A growing body of research explores the long-run effects of social programs and welfare spending. However, evidence linking welfare support in early life with longevity is limited. We add to this literature by evaluating the effect of in-utero and early-life exposure to the largest increases in welfare spending in the US history under the New Deal programs. Using Social Security Administration death records linked with the 1940-census and spending data for 115 major cities, we show that the spending is correlated with improvements in old-age longevity. A treatment-on-treated calculation focused on a period when spending rose by approximately 1900 percent finds that a 100 percent rise in municipal spending in the year of birth is associated with roughly 3.5 months higher longevity.
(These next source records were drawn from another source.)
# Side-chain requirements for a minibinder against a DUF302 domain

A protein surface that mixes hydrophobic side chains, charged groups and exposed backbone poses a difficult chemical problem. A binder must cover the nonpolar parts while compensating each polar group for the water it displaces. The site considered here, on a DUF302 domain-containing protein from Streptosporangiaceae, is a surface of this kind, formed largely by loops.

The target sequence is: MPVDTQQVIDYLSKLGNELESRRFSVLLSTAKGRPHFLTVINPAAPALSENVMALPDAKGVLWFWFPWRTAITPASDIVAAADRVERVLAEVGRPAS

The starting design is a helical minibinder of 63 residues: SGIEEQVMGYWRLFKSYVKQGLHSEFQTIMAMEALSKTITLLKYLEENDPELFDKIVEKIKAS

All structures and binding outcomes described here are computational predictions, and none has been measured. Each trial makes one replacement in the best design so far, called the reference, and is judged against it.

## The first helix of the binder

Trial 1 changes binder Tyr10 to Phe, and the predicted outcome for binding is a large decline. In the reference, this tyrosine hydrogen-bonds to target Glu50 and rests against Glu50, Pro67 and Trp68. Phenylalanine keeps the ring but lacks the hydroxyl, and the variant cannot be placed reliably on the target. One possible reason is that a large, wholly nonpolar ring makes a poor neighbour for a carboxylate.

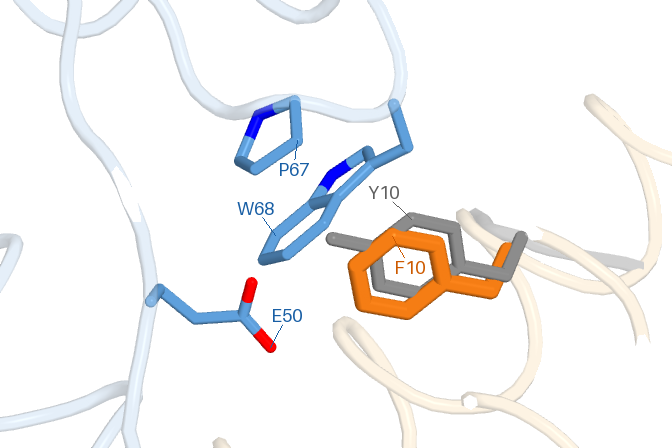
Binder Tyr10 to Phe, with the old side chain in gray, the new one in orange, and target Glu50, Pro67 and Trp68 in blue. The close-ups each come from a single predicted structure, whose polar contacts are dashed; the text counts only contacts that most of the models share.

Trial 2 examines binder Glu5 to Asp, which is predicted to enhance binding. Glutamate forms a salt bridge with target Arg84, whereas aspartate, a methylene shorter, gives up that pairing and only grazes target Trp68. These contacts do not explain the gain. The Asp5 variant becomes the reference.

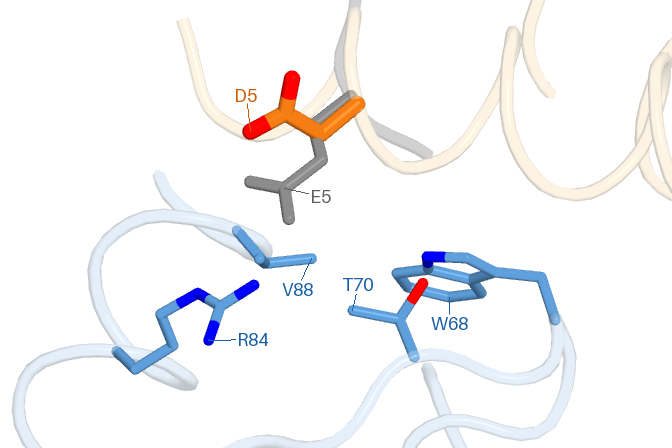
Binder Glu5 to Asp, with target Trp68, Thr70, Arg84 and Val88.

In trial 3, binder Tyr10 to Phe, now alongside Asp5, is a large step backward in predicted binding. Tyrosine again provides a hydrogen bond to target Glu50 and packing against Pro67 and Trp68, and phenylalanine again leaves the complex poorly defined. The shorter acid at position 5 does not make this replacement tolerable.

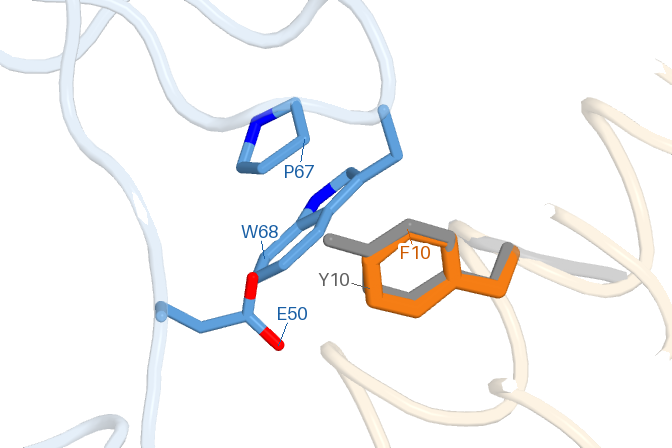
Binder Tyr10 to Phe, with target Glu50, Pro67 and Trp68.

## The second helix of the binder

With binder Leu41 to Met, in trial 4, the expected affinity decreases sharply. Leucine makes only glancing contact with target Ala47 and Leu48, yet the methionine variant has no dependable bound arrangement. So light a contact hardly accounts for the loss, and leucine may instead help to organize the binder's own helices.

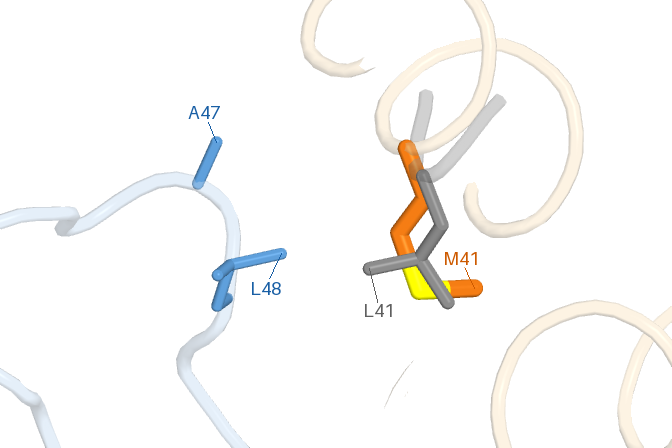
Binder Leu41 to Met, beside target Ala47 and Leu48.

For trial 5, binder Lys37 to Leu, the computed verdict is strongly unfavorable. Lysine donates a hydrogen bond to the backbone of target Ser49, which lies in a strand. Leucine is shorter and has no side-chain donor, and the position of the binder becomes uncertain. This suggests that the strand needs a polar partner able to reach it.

We show that these effects are not driven by endogenous selection of births, selective fertility, endogenous migration, and sample selection caused by endogenous data linking. Additional analysis suggests that rises in education and socioeconomic status are likely channels of impact.


Communicating amounts in terms of commonly used budgeting periods increases intentions to claim government benefits
Wendy De La Rosa et al.
Proceedings of the National Academy of Sciences, 13 September 2022

Abstract:

Millions of eligible families did not claim their 2021 expanded child tax credit (CTC), collectively forgoing billions of dollars. To address this problem, many policymakers focused on increasing awareness of the CTC by highlighting that families could receive up to $3,600 a year per child. However, people rarely budget on a yearly basis. We propose that communicating the CTC benefit amount in terms of commonly used budgeting periods (e.g., $300 a month) instead of uncommonly used budgeting periods (e.g., $3,600 a year) could increase interest in claiming the CTC. Two large-scale field experiments (n=16,696) among low-income individuals support this account. Using common (vs. uncommon) budgeting periods to describe CTC benefit amounts increased CTC claiming intentions by 16 to 26%. A third large-scale field experiment (n=14,178) demonstrated that encouraging people to consider different budgeting periods moderated these effects. These results suggest that communicating amounts in terms of common budgeting periods is a simple, cost-effective way to stimulate interest in claiming government benefits.